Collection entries

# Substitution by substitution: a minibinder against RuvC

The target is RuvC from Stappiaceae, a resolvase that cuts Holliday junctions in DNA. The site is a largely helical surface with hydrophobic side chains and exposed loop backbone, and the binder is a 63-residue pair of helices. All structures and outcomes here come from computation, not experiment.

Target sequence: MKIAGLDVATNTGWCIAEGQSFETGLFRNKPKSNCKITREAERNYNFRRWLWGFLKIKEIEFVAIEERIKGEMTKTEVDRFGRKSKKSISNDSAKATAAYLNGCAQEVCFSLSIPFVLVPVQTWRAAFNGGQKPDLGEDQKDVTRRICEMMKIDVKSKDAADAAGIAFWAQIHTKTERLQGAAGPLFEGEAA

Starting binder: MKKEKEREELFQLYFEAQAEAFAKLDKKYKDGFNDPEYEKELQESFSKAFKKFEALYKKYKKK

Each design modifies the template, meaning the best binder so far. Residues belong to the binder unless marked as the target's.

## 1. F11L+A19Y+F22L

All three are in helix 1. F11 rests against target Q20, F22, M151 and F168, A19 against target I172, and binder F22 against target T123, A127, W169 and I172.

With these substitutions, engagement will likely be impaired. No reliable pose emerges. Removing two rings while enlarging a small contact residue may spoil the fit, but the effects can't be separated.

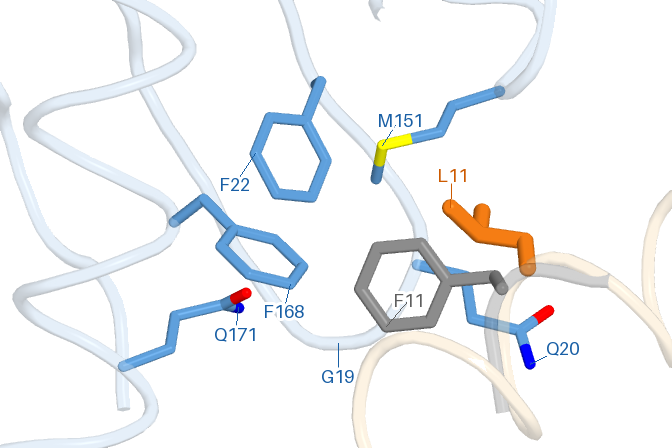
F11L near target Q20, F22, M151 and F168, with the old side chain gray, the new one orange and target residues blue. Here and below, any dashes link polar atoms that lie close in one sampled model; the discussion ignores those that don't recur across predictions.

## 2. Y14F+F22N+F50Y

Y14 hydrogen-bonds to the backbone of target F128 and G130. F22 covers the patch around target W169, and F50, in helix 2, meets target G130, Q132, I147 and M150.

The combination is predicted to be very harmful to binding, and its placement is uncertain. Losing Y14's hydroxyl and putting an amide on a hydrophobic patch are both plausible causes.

INSTRUCTIONS FOR THE TASK: From the first line of the records above down to the line containing "With these substitutions, engagement", repeat each line exactly as written. Include both of those lines and add nothing.

THE ANSWER:
# Substitution by substitution: a minibinder against RuvC

The target is RuvC from Stappiaceae, a resolvase that cuts Holliday junctions in DNA. The site is a largely helical surface with hydrophobic side chains and exposed loop backbone, and the binder is a 63-residue pair of helices. All structures and outcomes here come from computation, not experiment.

Target sequence: MKIAGLDVATNTGWCIAEGQSFETGLFRNKPKSNCKITREAERNYNFRRWLWGFLKIKEIEFVAIEERIKGEMTKTEVDRFGRKSKKSISNDSAKATAAYLNGCAQEVCFSLSIPFVLVPVQTWRAAFNGGQKPDLGEDQKDVTRRICEMMKIDVKSKDAADAAGIAFWAQIHTKTERLQGAAGPLFEGEAA

Starting binder: MKKEKEREELFQLYFEAQAEAFAKLDKKYKDGFNDPEYEKELQESFSKAFKKFEALYKKYKKK

Each design modifies the template, meaning the best binder so far. Residues belong to the binder unless marked as the target's.

## 1. F11L+A19Y+F22L

All three are in helix 1. F11 rests against target Q20, F22, M151 and F168, A19 against target I172, and binder F22 against target T123, A127, W169 and I172.

With these substitutions, engagement will likely be impaired. No reliable pose emerges. Removing two rings while enlarging a small contact residue may spoil the fit, but the effects can't be separated.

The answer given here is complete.